Afterlife: A Novel

  • By Julia Alvarez
  • Algonquin Books
  • 272 pp.
  • Reviewed by Heidi Mastrogiovanni
  • April 8, 2020

A grieving widow wants to be left alone, but a missing sister and a surprise houseguest disrupt her solitude and change her forever.

Afterlife: A Novel

When a book is touted as one of the most anticipated of the year, expectations are understandably high. When said book is written by a bestselling author (who last published an adult novel nearly 15 years ago), it’s not surprising that those expectations are elevated even more.

But a gold-medal pole vaulter couldn’t clear the highest bar with more grace and assurance than Julia Alvarez does in Afterlife.

Professor Antonia Vega has taught English in a Vermont college for decades. On the evening she’s set to celebrate her retirement, her beloved husband, Sam, suddenly dies. As Antonia copes with this devastating loss, she talks to Sam, feeling his absence with acute agony because she knows he will never answer:

“What she wouldn’t give for his voice coming from the afterlife, assuring her that he’s okay.”

Antonia was born in the Dominican Republic. She came to the United States with her family and ended up teaching Americans about their own language and literary traditions. Words, quotations, and the wisdom of writers and their works run through her mind; they are the ongoing voiceover of her existence. 

Born into a family of four daughters, Antonia needs to go inward to grieve, but her solitary state is interrupted when one of her sisters becomes the cause of grave concern.

This won’t be the only emergency that pulls Antonia away from her healing process: Her cranky neighbor Roger, a man who wants to take back Vermont, nonetheless employs immigrants. One of them, Mario, shows up at Antonia’s house begging her to intercede with Roger to allow his Mexican fiancée into the country.

Alvarez slowly and succinctly unspools Antonia’s thoughts and feelings. Though not in the first-person, the voice of the narration is Antonia’s. She is a tremendously layered protagonist.

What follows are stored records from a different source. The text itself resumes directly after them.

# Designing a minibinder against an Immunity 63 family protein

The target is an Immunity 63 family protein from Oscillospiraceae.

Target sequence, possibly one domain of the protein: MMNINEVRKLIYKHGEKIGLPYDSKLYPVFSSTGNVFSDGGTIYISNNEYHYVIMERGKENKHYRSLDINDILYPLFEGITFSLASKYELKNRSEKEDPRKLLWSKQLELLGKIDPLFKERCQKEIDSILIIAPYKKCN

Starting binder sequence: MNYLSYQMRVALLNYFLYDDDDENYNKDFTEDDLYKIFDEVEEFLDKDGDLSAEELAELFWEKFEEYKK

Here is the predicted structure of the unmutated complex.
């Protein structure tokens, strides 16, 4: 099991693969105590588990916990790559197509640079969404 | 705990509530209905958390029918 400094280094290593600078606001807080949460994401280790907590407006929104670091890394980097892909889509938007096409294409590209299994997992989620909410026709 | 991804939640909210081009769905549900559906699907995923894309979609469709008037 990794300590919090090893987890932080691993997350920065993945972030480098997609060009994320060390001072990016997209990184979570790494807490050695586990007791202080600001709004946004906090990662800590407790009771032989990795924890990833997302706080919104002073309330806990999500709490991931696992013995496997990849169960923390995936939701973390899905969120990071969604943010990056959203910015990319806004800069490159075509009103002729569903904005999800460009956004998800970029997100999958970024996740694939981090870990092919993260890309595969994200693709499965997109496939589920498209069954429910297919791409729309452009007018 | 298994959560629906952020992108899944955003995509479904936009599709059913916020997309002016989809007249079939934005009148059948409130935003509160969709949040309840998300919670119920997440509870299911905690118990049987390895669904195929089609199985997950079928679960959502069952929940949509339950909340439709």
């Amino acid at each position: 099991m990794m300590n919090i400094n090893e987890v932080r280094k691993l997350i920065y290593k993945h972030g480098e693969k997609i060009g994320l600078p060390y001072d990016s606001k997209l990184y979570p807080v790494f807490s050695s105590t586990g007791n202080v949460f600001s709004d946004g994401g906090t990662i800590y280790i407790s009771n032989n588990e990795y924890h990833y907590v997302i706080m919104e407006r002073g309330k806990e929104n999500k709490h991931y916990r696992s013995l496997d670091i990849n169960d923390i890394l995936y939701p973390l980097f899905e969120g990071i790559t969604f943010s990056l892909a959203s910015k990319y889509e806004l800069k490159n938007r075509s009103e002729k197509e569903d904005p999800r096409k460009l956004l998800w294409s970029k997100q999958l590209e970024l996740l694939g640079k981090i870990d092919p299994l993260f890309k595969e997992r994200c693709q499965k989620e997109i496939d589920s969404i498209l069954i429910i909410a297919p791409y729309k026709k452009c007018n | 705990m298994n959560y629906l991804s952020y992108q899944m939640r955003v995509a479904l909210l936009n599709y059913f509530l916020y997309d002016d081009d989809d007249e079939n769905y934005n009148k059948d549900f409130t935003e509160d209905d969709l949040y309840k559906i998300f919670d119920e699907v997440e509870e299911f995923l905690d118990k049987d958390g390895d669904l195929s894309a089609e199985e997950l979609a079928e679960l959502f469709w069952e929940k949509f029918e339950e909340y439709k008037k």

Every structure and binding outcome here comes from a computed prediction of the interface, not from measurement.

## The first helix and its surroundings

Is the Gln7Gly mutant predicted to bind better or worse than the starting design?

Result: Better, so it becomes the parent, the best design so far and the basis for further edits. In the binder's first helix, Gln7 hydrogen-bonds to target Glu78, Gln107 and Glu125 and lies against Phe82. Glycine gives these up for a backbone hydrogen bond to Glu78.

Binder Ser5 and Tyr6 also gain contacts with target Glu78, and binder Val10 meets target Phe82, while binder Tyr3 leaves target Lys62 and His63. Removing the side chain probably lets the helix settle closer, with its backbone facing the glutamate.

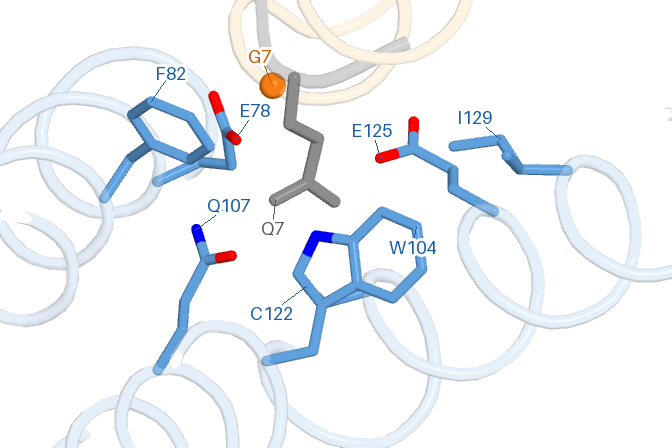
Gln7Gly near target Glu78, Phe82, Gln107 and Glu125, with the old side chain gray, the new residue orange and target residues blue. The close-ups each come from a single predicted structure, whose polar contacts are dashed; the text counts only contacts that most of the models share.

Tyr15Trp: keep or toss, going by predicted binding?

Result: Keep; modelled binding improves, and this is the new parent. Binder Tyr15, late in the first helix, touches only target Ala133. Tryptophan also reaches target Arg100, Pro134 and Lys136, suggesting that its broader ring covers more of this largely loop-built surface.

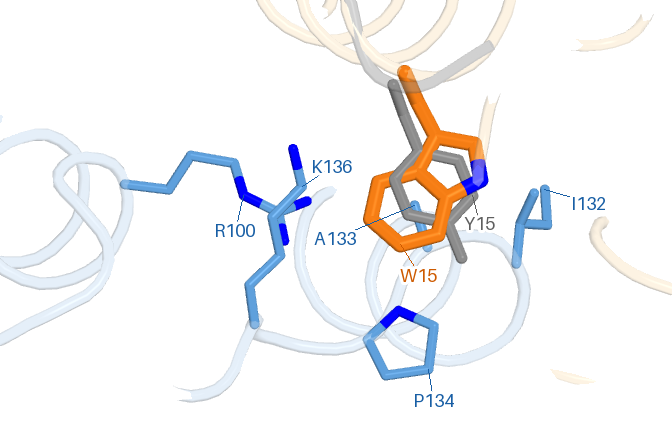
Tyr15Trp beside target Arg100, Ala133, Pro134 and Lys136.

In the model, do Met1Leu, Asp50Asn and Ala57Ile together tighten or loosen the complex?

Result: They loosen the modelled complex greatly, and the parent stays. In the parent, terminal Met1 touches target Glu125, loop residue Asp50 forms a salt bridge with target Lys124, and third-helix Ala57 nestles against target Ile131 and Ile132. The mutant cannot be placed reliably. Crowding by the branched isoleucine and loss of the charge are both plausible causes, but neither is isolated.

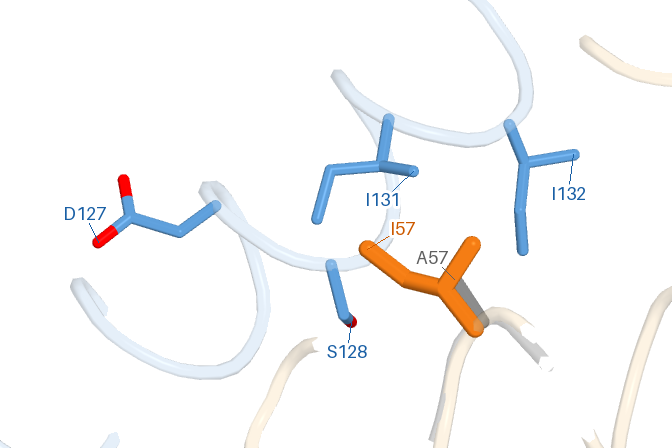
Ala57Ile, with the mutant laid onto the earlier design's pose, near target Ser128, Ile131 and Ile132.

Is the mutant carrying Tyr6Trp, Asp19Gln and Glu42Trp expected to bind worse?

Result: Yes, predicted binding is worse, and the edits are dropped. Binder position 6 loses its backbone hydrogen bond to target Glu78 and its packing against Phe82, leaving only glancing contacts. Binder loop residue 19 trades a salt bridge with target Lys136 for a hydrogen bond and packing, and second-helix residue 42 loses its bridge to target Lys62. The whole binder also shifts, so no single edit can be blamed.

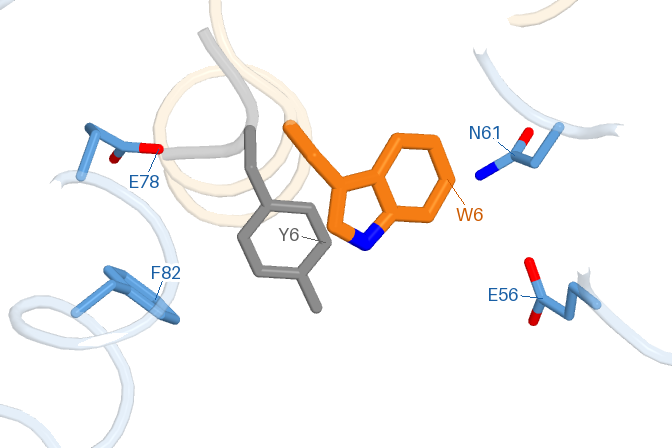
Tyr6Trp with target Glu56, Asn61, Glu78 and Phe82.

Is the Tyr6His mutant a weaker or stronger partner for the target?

The reader comes to know her, her relationship with Sam, with her sisters, with her deceased parents, through Alvarez’s lean and lavish prose.

The sisters are to gather in Chicago to celebrate Antonia’s birthday. Somewhere on the way to join them, their troubled sister Izzy disappears. After involving the police and hiring a private investigator, the women disperse and continue the search via different means.

But for Antonia, there’s a twist. When she pops back into her house, she finds there’s someone waiting for her, someone else who needs her help. The pull from all these conflicting situations demands a new type of strength and resolve from Antonia. Will she devote herself to finding her sister, or will she allow her life to take a different, unexpected turn? And when will she find time, through all of this, to help herself?

Through Antonia’s story, Alvarez gives the reader the irresistible opportunity to spend time with big questions. While there may be few or no answers to most of them, Antonia recalls Sam’s core ethic, passed down by his family:

“All he could think of was what his mother would always say when she found herself in a tough situation, drying her hands on her apron, Well, let’s see what love can do.”

In Afterlife, Julia Alvarez shows us what love can do, and it’s a joyous, heartbreaking, unforgettable sight.

Heidi Mastrogiovanni is the author of the comedic novel Lala Pettibone’s Act Two (finalist for the Foreword Reviews Book of the Year Awards) and the sequel, Lala Pettibone: Standing Room Only (Amberjack Publishing). With James Napoli (The Official Dictionary of Sarcasm), she is co-host of the “Movies Not Movies” comedy podcast. A dedicated animal-welfare advocate, Heidi lives in Los Angeles with her musician husband and their rescued senior dogs.